■ WHAT IS BEING ASKED
The data below holds a line containing "## Proline in" and a line containing "Predicted affinity stayed"; please quote exactly those two lines and every line between them, and nothing else.
----------------
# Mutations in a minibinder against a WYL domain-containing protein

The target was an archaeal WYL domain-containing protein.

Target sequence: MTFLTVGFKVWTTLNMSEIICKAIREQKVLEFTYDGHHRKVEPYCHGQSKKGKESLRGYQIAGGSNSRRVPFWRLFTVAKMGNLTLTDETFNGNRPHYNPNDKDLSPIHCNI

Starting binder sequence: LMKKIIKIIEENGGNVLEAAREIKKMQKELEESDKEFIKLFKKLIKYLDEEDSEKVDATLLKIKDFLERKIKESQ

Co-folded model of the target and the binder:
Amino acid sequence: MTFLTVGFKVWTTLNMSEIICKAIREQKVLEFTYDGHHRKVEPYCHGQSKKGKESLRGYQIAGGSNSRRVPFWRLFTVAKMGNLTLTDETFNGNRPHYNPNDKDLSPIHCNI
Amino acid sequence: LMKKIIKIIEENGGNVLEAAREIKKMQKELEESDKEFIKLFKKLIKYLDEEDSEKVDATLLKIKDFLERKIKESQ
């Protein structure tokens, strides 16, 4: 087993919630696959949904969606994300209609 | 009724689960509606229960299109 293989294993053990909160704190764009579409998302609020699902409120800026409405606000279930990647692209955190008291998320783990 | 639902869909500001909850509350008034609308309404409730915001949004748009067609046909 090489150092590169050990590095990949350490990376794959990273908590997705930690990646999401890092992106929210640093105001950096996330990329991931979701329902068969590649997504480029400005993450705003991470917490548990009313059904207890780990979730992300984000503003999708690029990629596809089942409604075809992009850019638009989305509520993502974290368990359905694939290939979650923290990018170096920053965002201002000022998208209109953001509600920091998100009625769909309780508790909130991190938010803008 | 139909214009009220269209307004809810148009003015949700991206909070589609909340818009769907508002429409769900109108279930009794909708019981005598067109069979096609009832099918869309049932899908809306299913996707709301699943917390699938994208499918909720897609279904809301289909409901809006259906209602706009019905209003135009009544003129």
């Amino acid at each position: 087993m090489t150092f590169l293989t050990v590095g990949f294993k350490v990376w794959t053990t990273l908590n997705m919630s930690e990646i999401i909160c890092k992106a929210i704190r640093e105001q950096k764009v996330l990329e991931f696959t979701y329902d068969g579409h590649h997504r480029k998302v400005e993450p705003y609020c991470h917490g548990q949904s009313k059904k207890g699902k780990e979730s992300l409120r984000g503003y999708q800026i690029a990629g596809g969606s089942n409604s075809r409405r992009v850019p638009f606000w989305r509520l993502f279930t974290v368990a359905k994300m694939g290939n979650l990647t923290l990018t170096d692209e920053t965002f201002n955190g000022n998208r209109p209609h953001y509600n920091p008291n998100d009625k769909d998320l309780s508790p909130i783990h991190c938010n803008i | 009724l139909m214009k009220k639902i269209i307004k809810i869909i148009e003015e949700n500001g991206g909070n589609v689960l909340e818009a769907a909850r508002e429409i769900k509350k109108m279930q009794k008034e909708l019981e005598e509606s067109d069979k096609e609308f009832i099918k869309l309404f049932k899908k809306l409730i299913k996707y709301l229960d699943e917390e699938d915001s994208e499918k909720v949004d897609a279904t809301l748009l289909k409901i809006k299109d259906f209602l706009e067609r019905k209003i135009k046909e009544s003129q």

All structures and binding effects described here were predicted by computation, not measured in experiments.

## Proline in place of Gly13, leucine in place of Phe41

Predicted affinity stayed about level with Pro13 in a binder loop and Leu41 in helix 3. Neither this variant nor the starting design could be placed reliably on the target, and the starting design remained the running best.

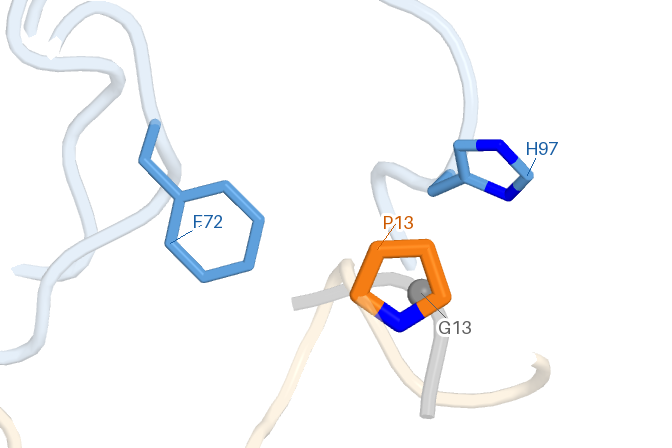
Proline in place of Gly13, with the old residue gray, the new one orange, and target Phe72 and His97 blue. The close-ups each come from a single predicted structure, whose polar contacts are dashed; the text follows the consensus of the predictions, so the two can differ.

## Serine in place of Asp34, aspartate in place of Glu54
----------------
■ THE COMPLETED TASK
## Proline in place of Gly13, leucine in place of Phe41

Predicted affinity stayed about level with Pro13 in a binder loop and Leu41 in helix 3. Neither this variant nor the starting design could be placed reliably on the target, and the starting design remained the running best.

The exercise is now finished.